(Your task):
Nothing but the exact text of the entries should appear in your answer; pictures stay out.

Start of Block

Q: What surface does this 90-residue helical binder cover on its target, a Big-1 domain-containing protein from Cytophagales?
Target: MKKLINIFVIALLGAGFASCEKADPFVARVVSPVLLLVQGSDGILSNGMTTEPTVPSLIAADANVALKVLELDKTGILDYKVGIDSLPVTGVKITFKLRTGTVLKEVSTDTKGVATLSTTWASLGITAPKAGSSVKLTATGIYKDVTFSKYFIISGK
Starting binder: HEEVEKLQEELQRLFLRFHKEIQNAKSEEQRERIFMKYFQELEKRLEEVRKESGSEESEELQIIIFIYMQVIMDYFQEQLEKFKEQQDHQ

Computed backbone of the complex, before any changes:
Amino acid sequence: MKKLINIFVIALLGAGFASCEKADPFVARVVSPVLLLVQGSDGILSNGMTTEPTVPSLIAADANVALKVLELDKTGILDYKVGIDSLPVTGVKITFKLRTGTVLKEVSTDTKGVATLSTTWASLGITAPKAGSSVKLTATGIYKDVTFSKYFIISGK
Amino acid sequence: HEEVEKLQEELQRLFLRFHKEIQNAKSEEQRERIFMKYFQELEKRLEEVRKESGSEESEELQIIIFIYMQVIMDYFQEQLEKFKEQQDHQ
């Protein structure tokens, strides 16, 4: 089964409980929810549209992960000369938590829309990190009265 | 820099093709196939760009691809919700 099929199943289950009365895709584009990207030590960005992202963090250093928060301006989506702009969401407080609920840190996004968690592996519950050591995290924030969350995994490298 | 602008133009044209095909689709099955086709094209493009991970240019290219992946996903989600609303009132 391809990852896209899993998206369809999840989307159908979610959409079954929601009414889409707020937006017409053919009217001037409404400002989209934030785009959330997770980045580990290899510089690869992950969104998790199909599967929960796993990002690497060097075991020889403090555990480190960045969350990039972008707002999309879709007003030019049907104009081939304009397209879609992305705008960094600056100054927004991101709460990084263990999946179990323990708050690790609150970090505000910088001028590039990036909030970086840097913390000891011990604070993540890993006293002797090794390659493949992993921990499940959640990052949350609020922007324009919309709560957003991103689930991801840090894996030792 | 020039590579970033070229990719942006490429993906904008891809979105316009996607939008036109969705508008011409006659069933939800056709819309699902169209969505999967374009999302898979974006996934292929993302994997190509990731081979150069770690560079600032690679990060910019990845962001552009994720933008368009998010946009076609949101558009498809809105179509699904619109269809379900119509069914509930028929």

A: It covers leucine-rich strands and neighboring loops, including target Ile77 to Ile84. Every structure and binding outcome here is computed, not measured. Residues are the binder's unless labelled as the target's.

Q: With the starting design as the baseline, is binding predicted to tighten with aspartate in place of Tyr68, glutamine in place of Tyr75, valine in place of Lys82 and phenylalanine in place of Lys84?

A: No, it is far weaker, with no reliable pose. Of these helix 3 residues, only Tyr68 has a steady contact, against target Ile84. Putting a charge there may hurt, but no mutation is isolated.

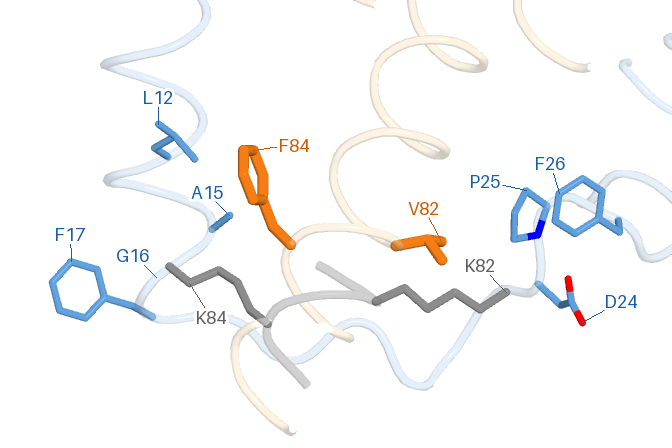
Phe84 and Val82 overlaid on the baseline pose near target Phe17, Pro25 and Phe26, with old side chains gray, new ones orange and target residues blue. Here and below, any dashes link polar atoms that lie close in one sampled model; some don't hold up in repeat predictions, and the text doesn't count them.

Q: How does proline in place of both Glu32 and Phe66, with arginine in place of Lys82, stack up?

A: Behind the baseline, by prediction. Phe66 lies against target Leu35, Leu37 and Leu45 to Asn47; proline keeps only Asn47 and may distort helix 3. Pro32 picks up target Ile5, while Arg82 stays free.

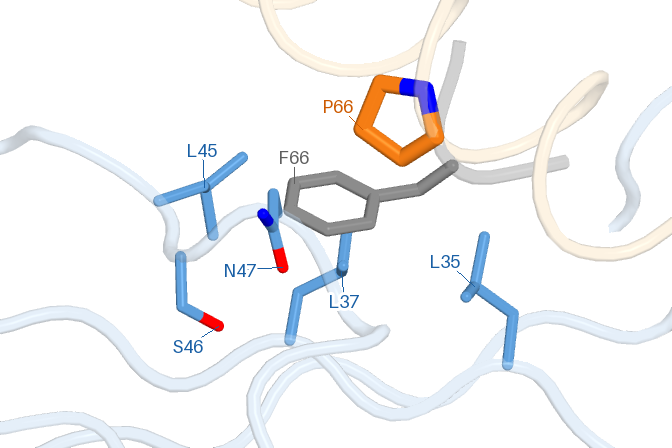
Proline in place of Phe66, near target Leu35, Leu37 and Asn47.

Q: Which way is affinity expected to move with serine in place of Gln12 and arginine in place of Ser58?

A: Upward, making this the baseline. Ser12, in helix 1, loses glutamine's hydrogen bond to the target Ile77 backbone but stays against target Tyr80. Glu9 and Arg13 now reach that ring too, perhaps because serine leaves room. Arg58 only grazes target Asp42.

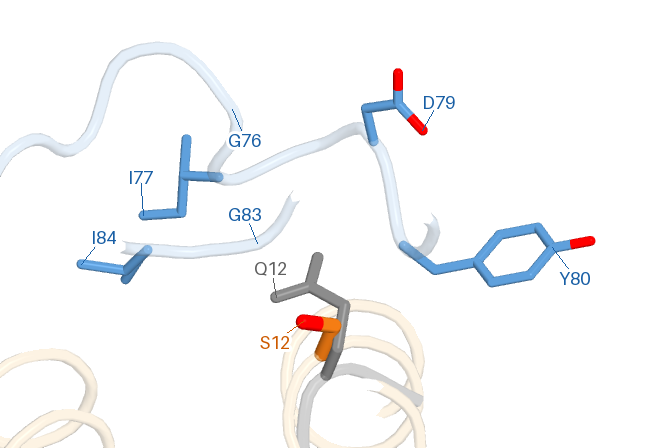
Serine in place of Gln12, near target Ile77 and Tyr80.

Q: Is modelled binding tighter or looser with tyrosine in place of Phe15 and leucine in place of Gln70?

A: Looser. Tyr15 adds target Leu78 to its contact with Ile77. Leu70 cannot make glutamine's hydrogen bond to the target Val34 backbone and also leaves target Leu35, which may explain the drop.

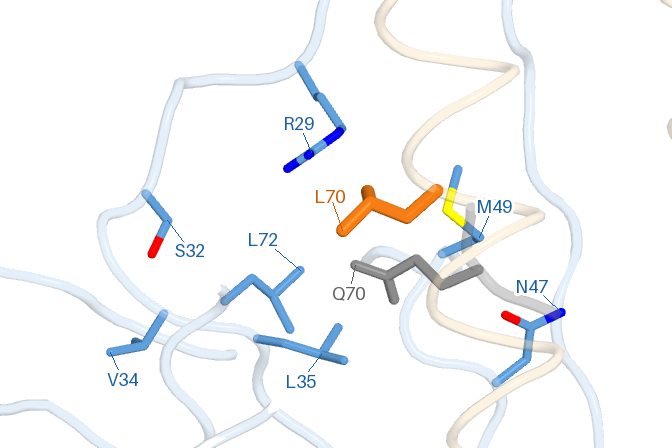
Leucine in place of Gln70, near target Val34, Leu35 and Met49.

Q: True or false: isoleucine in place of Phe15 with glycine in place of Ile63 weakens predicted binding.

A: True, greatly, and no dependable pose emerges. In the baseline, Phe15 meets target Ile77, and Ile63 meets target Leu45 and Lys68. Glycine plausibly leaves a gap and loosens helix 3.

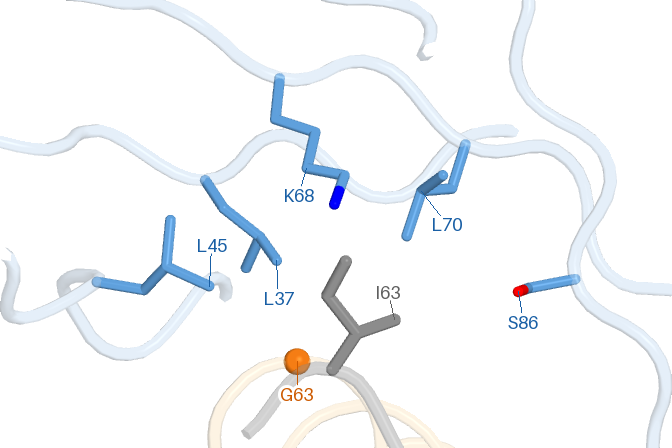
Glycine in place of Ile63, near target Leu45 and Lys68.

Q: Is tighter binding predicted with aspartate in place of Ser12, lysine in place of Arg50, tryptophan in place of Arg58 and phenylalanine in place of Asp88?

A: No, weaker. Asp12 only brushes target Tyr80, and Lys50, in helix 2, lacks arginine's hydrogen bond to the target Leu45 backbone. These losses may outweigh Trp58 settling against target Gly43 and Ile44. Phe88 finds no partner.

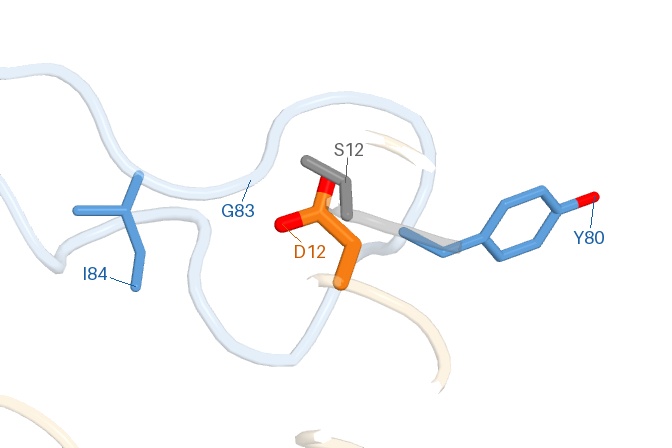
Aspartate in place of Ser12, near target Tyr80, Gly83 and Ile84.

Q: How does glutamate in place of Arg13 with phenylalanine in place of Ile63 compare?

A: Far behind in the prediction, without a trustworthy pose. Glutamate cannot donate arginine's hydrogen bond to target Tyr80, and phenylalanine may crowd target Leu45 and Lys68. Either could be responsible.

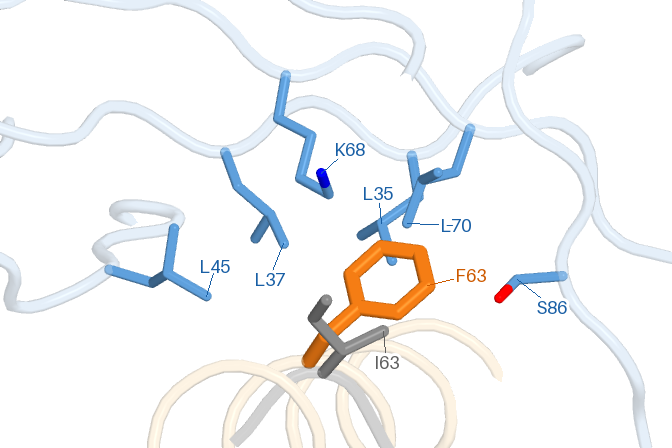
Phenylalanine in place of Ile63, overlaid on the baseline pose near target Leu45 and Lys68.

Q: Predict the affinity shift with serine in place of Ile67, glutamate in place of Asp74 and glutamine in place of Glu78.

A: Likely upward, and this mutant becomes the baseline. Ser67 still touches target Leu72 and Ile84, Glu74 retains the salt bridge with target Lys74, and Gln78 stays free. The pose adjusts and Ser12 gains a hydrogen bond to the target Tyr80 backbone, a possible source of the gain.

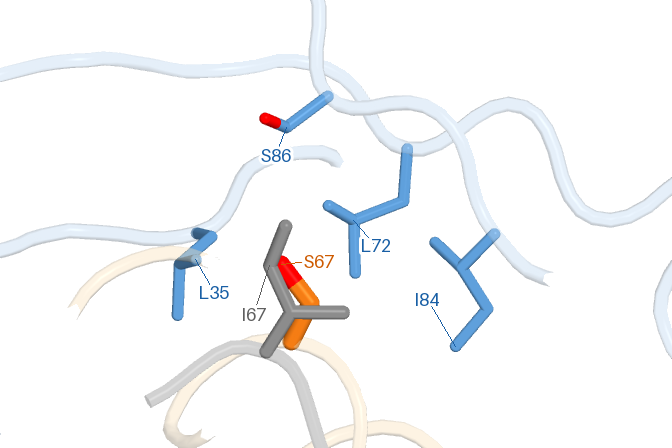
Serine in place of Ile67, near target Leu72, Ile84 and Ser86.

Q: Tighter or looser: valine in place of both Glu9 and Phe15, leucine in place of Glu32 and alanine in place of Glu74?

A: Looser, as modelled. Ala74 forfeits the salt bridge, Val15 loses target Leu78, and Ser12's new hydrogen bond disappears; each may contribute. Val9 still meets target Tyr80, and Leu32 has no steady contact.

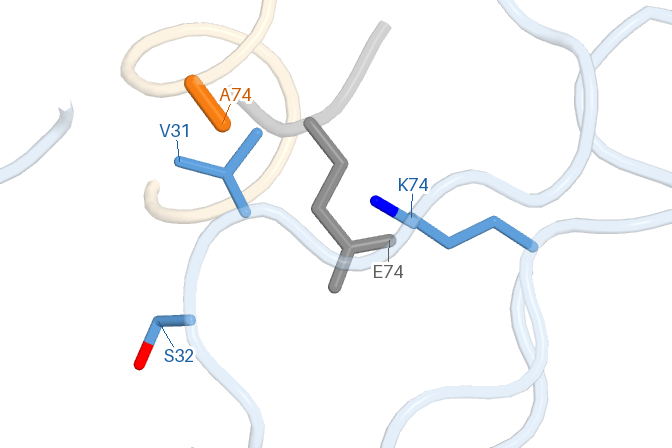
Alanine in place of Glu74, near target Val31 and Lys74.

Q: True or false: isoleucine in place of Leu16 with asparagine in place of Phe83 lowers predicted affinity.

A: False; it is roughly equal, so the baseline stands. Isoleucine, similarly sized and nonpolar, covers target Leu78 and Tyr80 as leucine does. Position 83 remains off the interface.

End of Block

(Result):
Q: What surface does this 90-residue helical binder cover on its target, a Big-1 domain-containing protein from Cytophagales?
Target: MKKLINIFVIALLGAGFASCEKADPFVARVVSPVLLLVQGSDGILSNGMTTEPTVPSLIAADANVALKVLELDKTGILDYKVGIDSLPVTGVKITFKLRTGTVLKEVSTDTKGVATLSTTWASLGITAPKAGSSVKLTATGIYKDVTFSKYFIISGK
Starting binder: HEEVEKLQEELQRLFLRFHKEIQNAKSEEQRERIFMKYFQELEKRLEEVRKESGSEESEELQIIIFIYMQVIMDYFQEQLEKFKEQQDHQ

Computed backbone of the complex, before any changes:
Amino acid sequence: MKKLINIFVIALLGAGFASCEKADPFVARVVSPVLLLVQGSDGILSNGMTTEPTVPSLIAADANVALKVLELDKTGILDYKVGIDSLPVTGVKITFKLRTGTVLKEVSTDTKGVATLSTTWASLGITAPKAGSSVKLTATGIYKDVTFSKYFIISGK
Amino acid sequence: HEEVEKLQEELQRLFLRFHKEIQNAKSEEQRERIFMKYFQELEKRLEEVRKESGSEESEELQIIIFIYMQVIMDYFQEQLEKFKEQQDHQ
């Protein structure tokens, strides 16, 4: 089964409980929810549209992960000369938590829309990190009265 | 820099093709196939760009691809919700 099929199943289950009365895709584009990207030590960005992202963090250093928060301006989506702009969401407080609920840190996004968690592996519950050591995290924030969350995994490298 | 602008133009044209095909689709099955086709094209493009991970240019290219992946996903989600609303009132 391809990852896209899993998206369809999840989307159908979610959409079954929601009414889409707020937006017409053919009217001037409404400002989209934030785009959330997770980045580990290899510089690869992950969104998790199909599967929960796993990002690497060097075991020889403090555990480190960045969350990039972008707002999309879709007003030019049907104009081939304009397209879609992305705008960094600056100054927004991101709460990084263990999946179990323990708050690790609150970090505000910088001028590039990036909030970086840097913390000891011990604070993540890993006293002797090794390659493949992993921990499940959640990052949350609020922007324009919309709560957003991103689930991801840090894996030792 | 020039590579970033070229990719942006490429993906904008891809979105316009996607939008036109969705508008011409006659069933939800056709819309699902169209969505999967374009999302898979974006996934292929993302994997190509990731081979150069770690560079600032690679990060910019990845962001552009994720933008368009998010946009076609949101558009498809809105179509699904619109269809379900119509069914509930028929």

A: It covers leucine-rich strands and neighboring loops, including target Ile77 to Ile84. Every structure and binding outcome here is computed, not measured. Residues are the binder's unless labelled as the target's.

Q: With the starting design as the baseline, is binding predicted to tighten with aspartate in place of Tyr68, glutamine in place of Tyr75, valine in place of Lys82 and phenylalanine in place of Lys84?

A: No, it is far weaker, with no reliable pose. Of these helix 3 residues, only Tyr68 has a steady contact, against target Ile84. Putting a charge there may hurt, but no mutation is isolated.

Phe84 and Val82 overlaid on the baseline pose near target Phe17, Pro25 and Phe26, with old side chains gray, new ones orange and target residues blue. Here and below, any dashes link polar atoms that lie close in one sampled model; some don't hold up in repeat predictions, and the text doesn't count them.

Q: How does proline in place of both Glu32 and Phe66, with arginine in place of Lys82, stack up?

A: Behind the baseline, by prediction. Phe66 lies against target Leu35, Leu37 and Leu45 to Asn47; proline keeps only Asn47 and may distort helix 3. Pro32 picks up target Ile5, while Arg82 stays free.

Proline in place of Phe66, near target Leu35, Leu37 and Asn47.

Q: Which way is affinity expected to move with serine in place of Gln12 and arginine in place of Ser58?

A: Upward, making this the baseline. Ser12, in helix 1, loses glutamine's hydrogen bond to the target Ile77 backbone but stays against target Tyr80. Glu9 and Arg13 now reach that ring too, perhaps because serine leaves room. Arg58 only grazes target Asp42.

Serine in place of Gln12, near target Ile77 and Tyr80.

Q: Is modelled binding tighter or looser with tyrosine in place of Phe15 and leucine in place of Gln70?

A: Looser. Tyr15 adds target Leu78 to its contact with Ile77. Leu70 cannot make glutamine's hydrogen bond to the target Val34 backbone and also leaves target Leu35, which may explain the drop.

Leucine in place of Gln70, near target Val34, Leu35 and Met49.

Q: True or false: isoleucine in place of Phe15 with glycine in place of Ile63 weakens predicted binding.

A: True, greatly, and no dependable pose emerges. In the baseline, Phe15 meets target Ile77, and Ile63 meets target Leu45 and Lys68. Glycine plausibly leaves a gap and loosens helix 3.

Glycine in place of Ile63, near target Leu45 and Lys68.

Q: Is tighter binding predicted with aspartate in place of Ser12, lysine in place of Arg50, tryptophan in place of Arg58 and phenylalanine in place of Asp88?

A: No, weaker. Asp12 only brushes target Tyr80, and Lys50, in helix 2, lacks arginine's hydrogen bond to the target Leu45 backbone. These losses may outweigh Trp58 settling against target Gly43 and Ile44. Phe88 finds no partner.

Aspartate in place of Ser12, near target Tyr80, Gly83 and Ile84.

Q: How does glutamate in place of Arg13 with phenylalanine in place of Ile63 compare?

A: Far behind in the prediction, without a trustworthy pose. Glutamate cannot donate arginine's hydrogen bond to target Tyr80, and phenylalanine may crowd target Leu45 and Lys68. Either could be responsible.

Phenylalanine in place of Ile63, overlaid on the baseline pose near target Leu45 and Lys68.

Q: Predict the affinity shift with serine in place of Ile67, glutamate in place of Asp74 and glutamine in place of Glu78.

A: Likely upward, and this mutant becomes the baseline. Ser67 still touches target Leu72 and Ile84, Glu74 retains the salt bridge with target Lys74, and Gln78 stays free. The pose adjusts and Ser12 gains a hydrogen bond to the target Tyr80 backbone, a possible source of the gain.

Serine in place of Ile67, near target Leu72, Ile84 and Ser86.

Q: Tighter or looser: valine in place of both Glu9 and Phe15, leucine in place of Glu32 and alanine in place of Glu74?

A: Looser, as modelled. Ala74 forfeits the salt bridge, Val15 loses target Leu78, and Ser12's new hydrogen bond disappears; each may contribute. Val9 still meets target Tyr80, and Leu32 has no steady contact.

Alanine in place of Glu74, near target Val31 and Lys74.

Q: True or false: isoleucine in place of Leu16 with asparagine in place of Phe83 lowers predicted affinity.

A: False; it is roughly equal, so the baseline stands. Isoleucine, similarly sized and nonpolar, covers target Leu78 and Tyr80 as leucine does. Position 83 remains off the interface.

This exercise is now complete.